▶ _Your instructions_
Every line of the records that holds the word "which" should be copied out.

★ ★ ★

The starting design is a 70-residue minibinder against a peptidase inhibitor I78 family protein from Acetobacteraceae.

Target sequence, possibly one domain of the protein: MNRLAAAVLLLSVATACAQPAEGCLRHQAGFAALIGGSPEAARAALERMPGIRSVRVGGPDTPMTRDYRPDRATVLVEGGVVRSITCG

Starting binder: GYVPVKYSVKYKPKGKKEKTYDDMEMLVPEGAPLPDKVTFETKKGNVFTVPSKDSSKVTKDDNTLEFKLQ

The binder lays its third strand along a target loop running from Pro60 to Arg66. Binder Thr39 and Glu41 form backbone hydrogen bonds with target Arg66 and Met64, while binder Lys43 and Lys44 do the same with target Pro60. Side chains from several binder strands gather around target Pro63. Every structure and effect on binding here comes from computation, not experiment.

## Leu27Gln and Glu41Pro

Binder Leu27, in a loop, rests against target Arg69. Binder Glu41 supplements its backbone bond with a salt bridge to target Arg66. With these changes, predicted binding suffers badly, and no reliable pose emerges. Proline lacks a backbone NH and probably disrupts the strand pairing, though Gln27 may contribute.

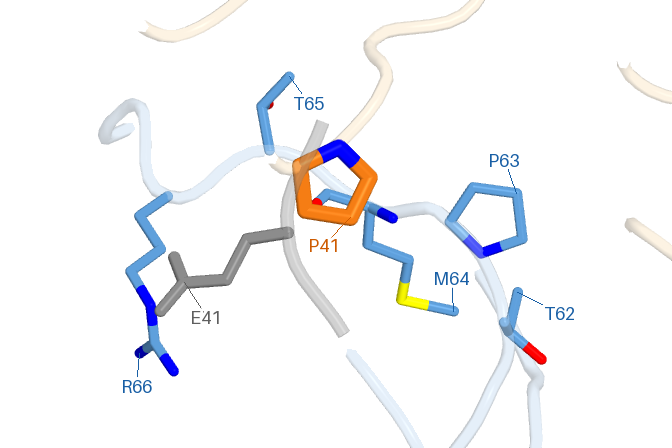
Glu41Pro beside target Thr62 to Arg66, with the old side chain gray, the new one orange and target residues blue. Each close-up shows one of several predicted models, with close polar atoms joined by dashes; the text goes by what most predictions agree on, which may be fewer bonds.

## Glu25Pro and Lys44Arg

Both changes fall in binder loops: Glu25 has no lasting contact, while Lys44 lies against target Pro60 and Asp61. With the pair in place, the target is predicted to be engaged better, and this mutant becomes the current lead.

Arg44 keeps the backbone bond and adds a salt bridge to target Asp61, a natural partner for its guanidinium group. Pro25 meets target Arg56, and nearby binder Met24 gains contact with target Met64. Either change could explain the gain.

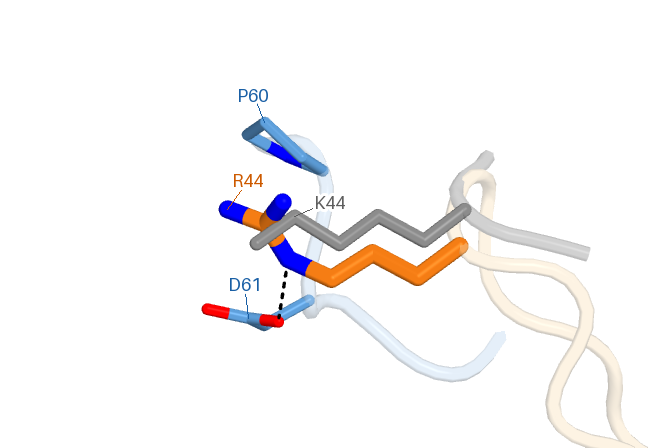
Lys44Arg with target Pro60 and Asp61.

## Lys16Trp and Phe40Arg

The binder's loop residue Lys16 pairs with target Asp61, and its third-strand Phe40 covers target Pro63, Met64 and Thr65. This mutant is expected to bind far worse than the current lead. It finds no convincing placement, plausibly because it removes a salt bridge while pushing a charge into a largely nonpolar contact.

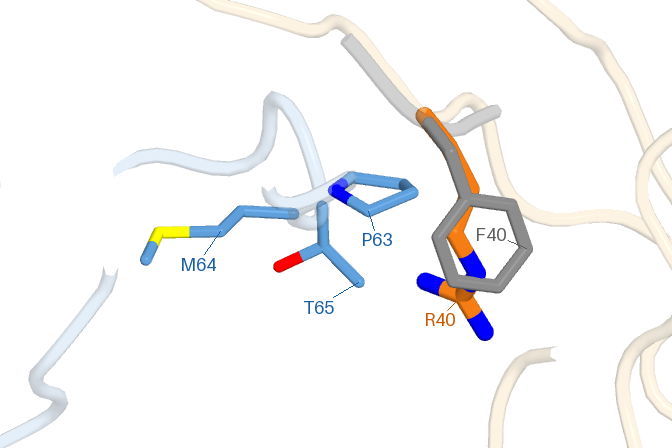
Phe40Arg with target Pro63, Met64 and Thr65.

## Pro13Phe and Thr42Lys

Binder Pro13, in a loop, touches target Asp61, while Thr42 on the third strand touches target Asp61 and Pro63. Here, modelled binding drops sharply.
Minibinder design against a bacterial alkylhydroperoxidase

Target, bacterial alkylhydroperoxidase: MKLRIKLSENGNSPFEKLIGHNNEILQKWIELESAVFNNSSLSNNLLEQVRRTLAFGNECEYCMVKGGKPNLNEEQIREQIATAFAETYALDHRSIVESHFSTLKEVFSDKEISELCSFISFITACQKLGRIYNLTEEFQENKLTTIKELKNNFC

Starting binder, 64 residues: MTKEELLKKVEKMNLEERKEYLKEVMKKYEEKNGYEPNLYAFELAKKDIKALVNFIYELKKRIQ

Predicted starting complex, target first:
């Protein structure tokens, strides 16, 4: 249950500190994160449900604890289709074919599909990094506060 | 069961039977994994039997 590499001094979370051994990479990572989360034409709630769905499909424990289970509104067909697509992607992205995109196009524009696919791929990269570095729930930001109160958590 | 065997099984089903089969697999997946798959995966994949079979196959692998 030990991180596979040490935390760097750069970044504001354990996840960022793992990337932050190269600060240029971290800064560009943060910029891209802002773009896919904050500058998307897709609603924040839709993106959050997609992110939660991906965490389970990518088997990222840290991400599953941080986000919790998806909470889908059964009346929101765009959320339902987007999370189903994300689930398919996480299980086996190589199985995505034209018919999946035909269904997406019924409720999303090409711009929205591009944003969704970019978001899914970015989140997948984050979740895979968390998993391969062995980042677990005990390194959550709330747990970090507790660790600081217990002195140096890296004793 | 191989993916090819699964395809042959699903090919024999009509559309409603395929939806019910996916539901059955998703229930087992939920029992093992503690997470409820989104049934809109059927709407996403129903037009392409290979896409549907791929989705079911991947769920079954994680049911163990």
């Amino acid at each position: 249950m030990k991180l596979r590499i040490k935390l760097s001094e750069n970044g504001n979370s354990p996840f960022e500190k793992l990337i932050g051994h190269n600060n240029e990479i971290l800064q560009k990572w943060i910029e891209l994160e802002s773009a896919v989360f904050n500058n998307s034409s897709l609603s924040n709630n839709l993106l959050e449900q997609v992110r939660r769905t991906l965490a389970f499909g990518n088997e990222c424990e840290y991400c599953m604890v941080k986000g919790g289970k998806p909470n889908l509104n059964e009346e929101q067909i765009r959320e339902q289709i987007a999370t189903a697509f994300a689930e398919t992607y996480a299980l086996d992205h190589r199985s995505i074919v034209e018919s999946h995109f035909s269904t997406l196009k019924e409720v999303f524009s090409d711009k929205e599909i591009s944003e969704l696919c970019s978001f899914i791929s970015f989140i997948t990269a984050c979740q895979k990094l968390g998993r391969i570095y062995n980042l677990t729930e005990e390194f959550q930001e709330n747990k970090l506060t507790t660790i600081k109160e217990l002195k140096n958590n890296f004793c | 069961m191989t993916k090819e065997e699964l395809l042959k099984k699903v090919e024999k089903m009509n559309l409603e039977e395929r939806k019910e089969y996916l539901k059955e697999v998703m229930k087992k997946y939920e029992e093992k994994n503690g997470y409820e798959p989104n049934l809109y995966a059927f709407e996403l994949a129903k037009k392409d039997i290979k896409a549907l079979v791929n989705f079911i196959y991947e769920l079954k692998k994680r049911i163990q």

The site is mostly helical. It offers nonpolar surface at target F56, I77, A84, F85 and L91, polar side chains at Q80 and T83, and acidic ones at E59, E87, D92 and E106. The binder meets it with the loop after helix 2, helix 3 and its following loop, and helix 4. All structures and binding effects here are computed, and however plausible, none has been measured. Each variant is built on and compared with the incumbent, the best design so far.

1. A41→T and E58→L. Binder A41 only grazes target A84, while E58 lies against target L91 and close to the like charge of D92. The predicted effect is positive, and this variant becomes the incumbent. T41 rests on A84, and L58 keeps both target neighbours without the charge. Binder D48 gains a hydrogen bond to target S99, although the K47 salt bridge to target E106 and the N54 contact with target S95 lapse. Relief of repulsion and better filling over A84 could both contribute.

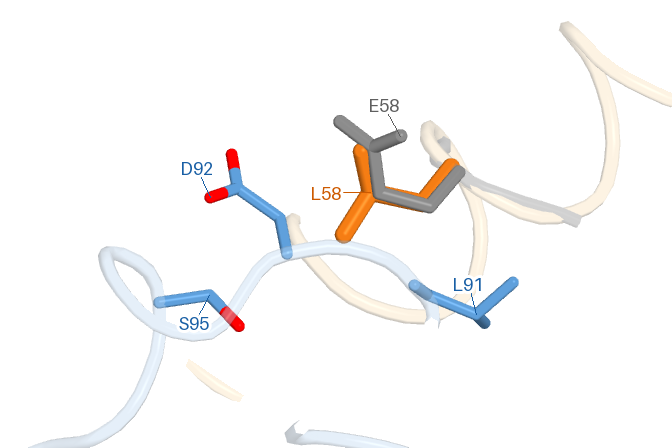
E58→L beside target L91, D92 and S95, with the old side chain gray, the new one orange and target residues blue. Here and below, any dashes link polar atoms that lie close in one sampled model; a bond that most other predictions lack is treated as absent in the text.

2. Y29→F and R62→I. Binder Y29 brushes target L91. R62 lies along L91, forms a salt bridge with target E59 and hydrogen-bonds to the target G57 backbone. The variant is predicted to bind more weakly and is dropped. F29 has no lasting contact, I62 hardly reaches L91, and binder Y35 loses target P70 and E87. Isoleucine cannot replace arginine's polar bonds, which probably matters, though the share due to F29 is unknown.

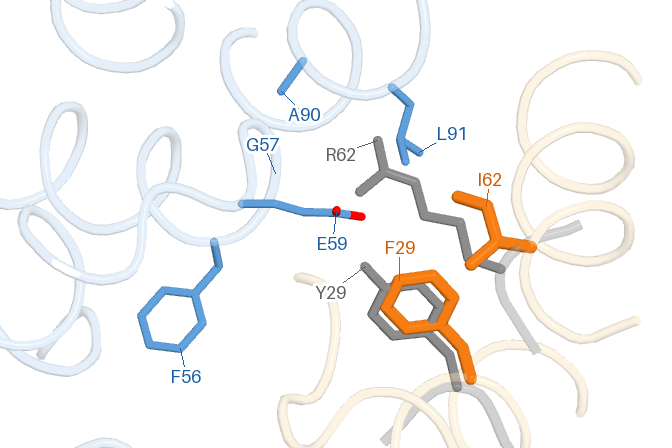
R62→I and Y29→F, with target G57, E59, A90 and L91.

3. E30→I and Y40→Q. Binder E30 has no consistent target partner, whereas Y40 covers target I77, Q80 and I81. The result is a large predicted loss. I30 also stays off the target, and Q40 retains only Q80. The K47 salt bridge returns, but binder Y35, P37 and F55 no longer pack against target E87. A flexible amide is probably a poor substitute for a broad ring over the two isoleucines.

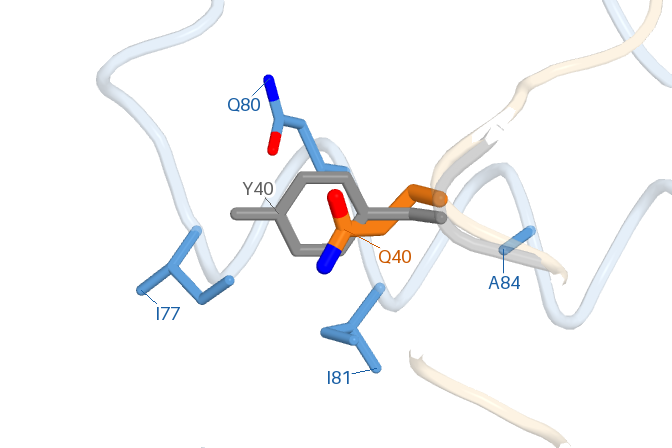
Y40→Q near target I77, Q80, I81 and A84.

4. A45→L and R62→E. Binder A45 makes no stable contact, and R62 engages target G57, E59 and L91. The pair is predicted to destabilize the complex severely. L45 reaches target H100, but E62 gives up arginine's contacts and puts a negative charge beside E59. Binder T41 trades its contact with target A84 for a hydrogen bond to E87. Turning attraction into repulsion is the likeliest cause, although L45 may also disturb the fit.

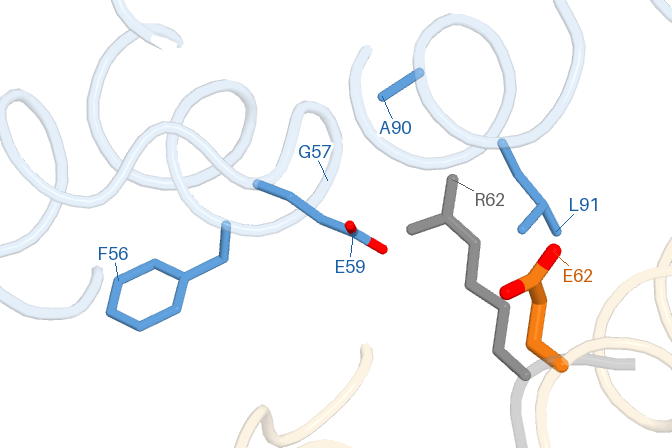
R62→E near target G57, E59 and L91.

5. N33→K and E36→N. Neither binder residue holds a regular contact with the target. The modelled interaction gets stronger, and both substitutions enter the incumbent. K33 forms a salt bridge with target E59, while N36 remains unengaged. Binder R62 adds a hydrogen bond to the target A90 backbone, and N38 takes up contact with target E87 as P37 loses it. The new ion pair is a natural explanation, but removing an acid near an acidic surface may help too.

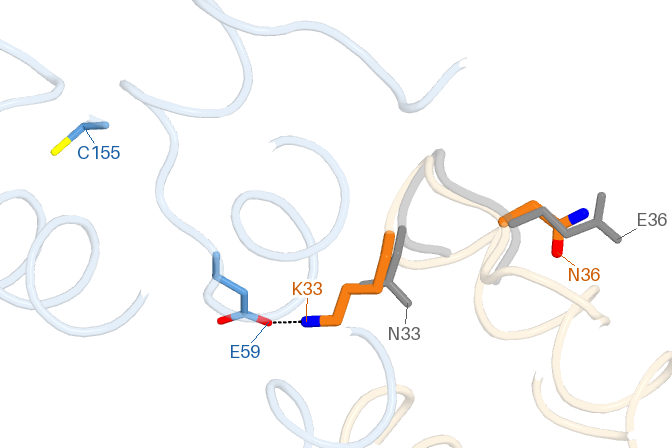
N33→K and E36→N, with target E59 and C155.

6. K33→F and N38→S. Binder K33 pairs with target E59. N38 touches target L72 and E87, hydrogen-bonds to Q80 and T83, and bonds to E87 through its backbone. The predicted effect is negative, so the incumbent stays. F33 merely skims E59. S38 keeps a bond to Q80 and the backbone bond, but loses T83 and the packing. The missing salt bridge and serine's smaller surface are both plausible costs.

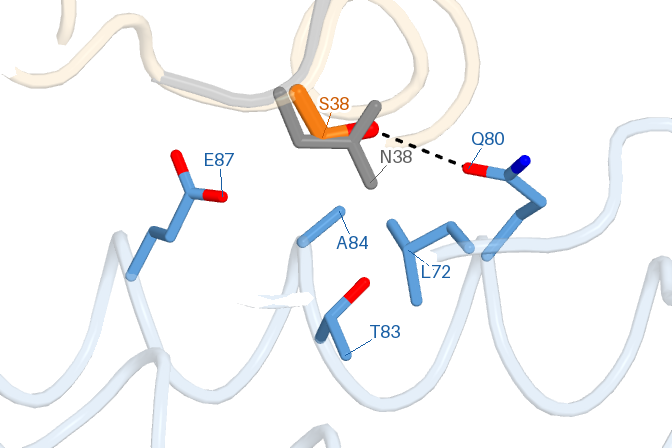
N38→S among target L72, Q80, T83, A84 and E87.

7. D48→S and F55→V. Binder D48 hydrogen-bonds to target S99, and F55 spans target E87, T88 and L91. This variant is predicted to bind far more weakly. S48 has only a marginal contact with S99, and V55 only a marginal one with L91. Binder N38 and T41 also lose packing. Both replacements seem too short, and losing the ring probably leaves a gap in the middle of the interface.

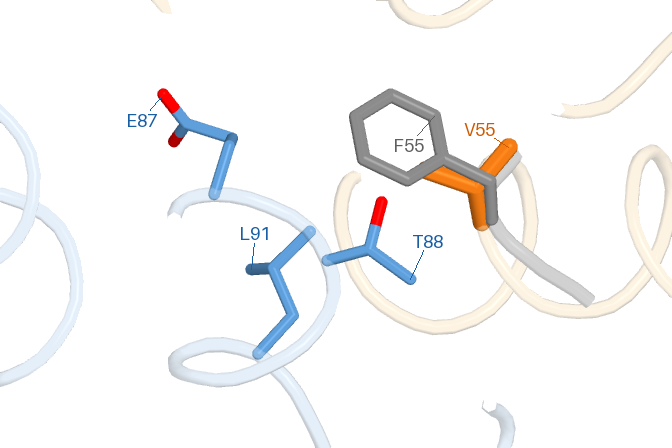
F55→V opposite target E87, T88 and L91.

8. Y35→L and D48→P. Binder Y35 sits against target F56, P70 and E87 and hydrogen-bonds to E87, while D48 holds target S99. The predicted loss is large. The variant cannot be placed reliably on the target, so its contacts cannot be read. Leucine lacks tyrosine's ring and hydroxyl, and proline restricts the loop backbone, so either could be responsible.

★ ★ ★

▶ _Answer section_
Glu41Pro beside target Thr62 to Arg66, with the old side chain gray, the new one orange and target residues blue. Each close-up shows one of several predicted models, with close polar atoms joined by dashes; the text goes by what most predictions agree on, which may be fewer bonds.
2. Y29→F and R62→I. Binder Y29 brushes target L91. R62 lies along L91, forms a salt bridge with target E59 and hydrogen-bonds to the target G57 backbone. The variant is predicted to bind more weakly and is dropped. F29 has no lasting contact, I62 hardly reaches L91, and binder Y35 loses target P70 and E87. Isoleucine cannot replace arginine's polar bonds, which probably matters, though the share due to F29 is unknown.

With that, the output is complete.